> [Problem]
Within the entries below, every line containing "predictions" is to be copied.

○ ○ ○ ○ ○

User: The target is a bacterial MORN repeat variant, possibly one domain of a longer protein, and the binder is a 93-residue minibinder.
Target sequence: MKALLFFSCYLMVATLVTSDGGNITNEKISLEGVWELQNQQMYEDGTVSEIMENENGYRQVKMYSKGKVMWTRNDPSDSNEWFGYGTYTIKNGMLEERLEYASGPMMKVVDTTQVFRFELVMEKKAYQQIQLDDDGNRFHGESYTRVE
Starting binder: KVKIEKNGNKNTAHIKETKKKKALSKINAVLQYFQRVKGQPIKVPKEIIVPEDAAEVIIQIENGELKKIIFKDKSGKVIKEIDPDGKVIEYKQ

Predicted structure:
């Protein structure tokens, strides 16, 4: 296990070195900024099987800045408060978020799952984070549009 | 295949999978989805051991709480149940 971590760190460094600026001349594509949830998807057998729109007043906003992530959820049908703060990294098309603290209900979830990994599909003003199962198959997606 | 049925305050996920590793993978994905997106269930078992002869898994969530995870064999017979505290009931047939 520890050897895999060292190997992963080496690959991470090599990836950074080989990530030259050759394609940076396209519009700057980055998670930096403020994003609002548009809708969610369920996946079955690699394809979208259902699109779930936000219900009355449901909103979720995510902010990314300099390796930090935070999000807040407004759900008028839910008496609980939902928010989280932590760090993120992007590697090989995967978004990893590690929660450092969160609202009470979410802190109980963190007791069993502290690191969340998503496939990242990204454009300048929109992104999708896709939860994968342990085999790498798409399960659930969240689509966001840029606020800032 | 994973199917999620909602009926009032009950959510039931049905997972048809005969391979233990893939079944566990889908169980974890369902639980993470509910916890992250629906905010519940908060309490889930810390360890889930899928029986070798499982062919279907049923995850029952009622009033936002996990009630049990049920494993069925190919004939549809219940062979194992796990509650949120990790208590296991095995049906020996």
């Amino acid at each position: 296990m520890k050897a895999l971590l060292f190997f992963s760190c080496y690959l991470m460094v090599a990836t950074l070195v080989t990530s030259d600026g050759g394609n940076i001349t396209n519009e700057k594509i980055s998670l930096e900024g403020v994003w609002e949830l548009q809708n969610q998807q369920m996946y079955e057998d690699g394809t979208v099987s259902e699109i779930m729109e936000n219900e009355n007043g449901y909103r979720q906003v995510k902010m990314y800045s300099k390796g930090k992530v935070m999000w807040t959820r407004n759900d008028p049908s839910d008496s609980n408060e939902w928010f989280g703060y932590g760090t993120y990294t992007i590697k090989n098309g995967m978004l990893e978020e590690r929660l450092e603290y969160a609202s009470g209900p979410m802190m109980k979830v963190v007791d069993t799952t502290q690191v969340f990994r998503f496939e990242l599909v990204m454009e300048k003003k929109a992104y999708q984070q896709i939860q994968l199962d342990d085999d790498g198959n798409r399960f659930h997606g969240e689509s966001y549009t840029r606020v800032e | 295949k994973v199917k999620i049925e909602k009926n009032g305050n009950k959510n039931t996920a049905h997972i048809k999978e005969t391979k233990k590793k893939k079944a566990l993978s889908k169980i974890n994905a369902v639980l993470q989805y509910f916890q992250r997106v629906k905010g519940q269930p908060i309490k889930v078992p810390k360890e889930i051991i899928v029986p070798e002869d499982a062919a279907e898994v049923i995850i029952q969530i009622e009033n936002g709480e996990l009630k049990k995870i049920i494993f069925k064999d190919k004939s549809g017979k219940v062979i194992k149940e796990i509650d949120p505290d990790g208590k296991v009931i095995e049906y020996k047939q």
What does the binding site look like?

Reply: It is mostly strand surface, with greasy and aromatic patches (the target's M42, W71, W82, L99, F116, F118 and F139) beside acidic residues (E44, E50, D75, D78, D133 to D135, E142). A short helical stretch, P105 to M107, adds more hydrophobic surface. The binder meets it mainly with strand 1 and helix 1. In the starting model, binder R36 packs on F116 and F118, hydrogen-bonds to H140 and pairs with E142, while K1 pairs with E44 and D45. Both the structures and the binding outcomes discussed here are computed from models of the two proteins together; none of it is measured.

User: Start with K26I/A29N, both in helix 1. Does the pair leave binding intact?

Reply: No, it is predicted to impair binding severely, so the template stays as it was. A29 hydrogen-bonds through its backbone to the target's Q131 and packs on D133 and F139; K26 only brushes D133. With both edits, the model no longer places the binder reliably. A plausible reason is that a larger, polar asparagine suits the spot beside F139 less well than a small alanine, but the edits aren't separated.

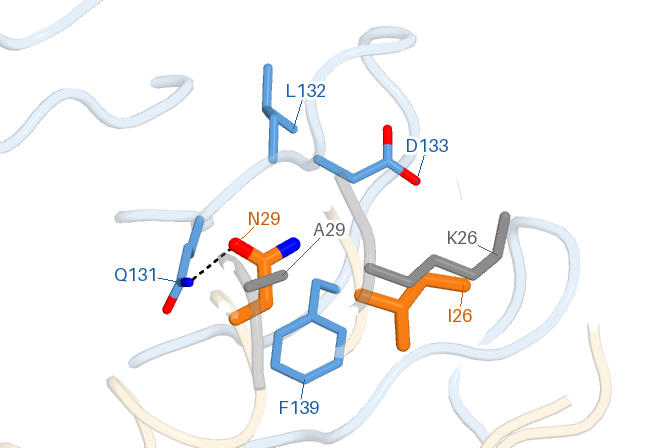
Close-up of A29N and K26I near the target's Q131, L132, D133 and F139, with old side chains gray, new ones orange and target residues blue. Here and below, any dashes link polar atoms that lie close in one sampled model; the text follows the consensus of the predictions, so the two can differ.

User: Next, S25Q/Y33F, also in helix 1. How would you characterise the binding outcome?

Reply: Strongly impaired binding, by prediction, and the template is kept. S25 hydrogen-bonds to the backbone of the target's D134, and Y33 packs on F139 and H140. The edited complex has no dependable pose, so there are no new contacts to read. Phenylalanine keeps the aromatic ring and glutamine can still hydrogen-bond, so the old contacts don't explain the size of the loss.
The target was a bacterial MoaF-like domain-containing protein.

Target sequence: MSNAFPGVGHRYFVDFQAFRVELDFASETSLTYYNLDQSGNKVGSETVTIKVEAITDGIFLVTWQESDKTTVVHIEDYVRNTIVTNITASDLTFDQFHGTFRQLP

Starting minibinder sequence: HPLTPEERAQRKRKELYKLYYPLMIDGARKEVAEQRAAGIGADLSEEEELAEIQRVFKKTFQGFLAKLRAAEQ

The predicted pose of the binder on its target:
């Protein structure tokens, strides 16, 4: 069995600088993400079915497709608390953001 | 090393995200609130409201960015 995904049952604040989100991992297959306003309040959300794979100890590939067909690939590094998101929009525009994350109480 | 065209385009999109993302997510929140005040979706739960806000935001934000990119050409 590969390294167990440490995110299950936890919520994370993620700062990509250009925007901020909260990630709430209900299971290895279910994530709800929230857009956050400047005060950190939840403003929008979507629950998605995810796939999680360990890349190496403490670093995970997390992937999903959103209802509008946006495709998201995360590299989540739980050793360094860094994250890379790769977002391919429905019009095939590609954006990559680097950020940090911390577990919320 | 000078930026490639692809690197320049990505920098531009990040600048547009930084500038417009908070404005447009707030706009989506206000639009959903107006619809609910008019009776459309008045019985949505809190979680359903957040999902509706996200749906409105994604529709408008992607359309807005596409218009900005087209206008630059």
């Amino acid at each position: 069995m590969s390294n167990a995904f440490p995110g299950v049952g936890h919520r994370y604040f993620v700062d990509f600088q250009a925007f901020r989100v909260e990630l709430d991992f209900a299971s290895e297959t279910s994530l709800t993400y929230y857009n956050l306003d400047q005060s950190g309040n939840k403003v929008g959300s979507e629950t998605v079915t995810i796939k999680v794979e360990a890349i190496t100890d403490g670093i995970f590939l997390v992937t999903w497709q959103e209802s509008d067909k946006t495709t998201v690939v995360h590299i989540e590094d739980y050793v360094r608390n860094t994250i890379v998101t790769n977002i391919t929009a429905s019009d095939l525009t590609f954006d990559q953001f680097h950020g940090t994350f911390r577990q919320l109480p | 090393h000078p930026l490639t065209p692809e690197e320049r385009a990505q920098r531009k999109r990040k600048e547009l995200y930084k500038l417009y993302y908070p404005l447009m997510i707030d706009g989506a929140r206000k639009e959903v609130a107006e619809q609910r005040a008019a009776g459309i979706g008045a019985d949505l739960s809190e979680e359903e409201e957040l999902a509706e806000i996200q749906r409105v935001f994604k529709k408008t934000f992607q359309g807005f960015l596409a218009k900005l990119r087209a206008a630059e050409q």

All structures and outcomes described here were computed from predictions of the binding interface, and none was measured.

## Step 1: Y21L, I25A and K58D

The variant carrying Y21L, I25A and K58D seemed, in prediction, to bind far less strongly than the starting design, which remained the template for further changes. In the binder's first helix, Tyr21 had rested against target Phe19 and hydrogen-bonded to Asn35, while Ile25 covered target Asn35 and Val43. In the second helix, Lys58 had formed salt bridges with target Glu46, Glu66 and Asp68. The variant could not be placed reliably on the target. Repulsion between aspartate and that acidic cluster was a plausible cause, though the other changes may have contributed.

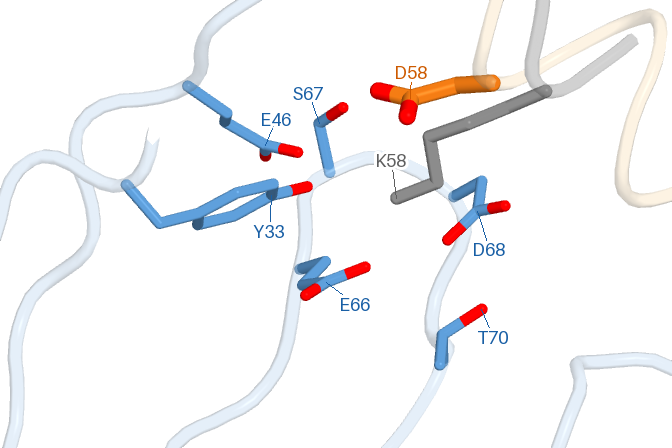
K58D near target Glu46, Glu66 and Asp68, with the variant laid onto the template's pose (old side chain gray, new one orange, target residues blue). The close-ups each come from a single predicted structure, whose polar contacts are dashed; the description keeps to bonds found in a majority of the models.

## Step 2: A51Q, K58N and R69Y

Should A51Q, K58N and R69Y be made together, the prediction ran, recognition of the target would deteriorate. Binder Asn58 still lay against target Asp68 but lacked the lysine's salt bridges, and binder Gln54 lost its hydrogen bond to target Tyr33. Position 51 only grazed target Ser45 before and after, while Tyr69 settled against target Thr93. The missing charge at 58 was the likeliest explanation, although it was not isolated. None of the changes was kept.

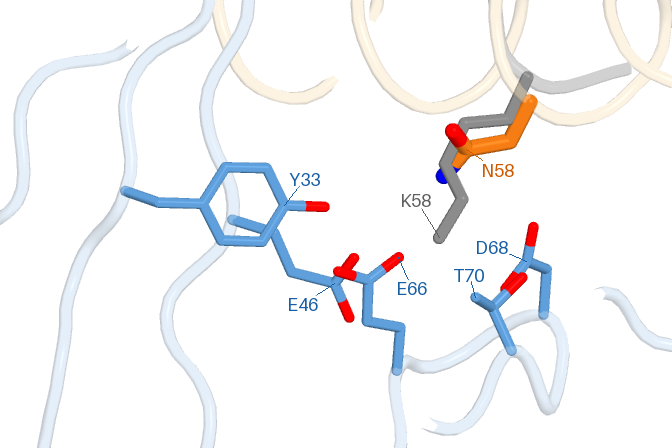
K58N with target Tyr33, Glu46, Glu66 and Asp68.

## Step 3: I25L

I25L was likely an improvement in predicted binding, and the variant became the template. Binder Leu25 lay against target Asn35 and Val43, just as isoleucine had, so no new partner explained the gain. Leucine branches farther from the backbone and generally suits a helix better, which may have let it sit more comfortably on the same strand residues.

○ ○ ○ ○ ○

> [Task response]
Close-up of A29N and K26I near the target's Q131, L132, D133 and F139, with old side chains gray, new ones orange and target residues blue. Here and below, any dashes link polar atoms that lie close in one sampled model; the text follows the consensus of the predictions, so the two can differ.
All structures and outcomes described here were computed from predictions of the binding interface, and none was measured.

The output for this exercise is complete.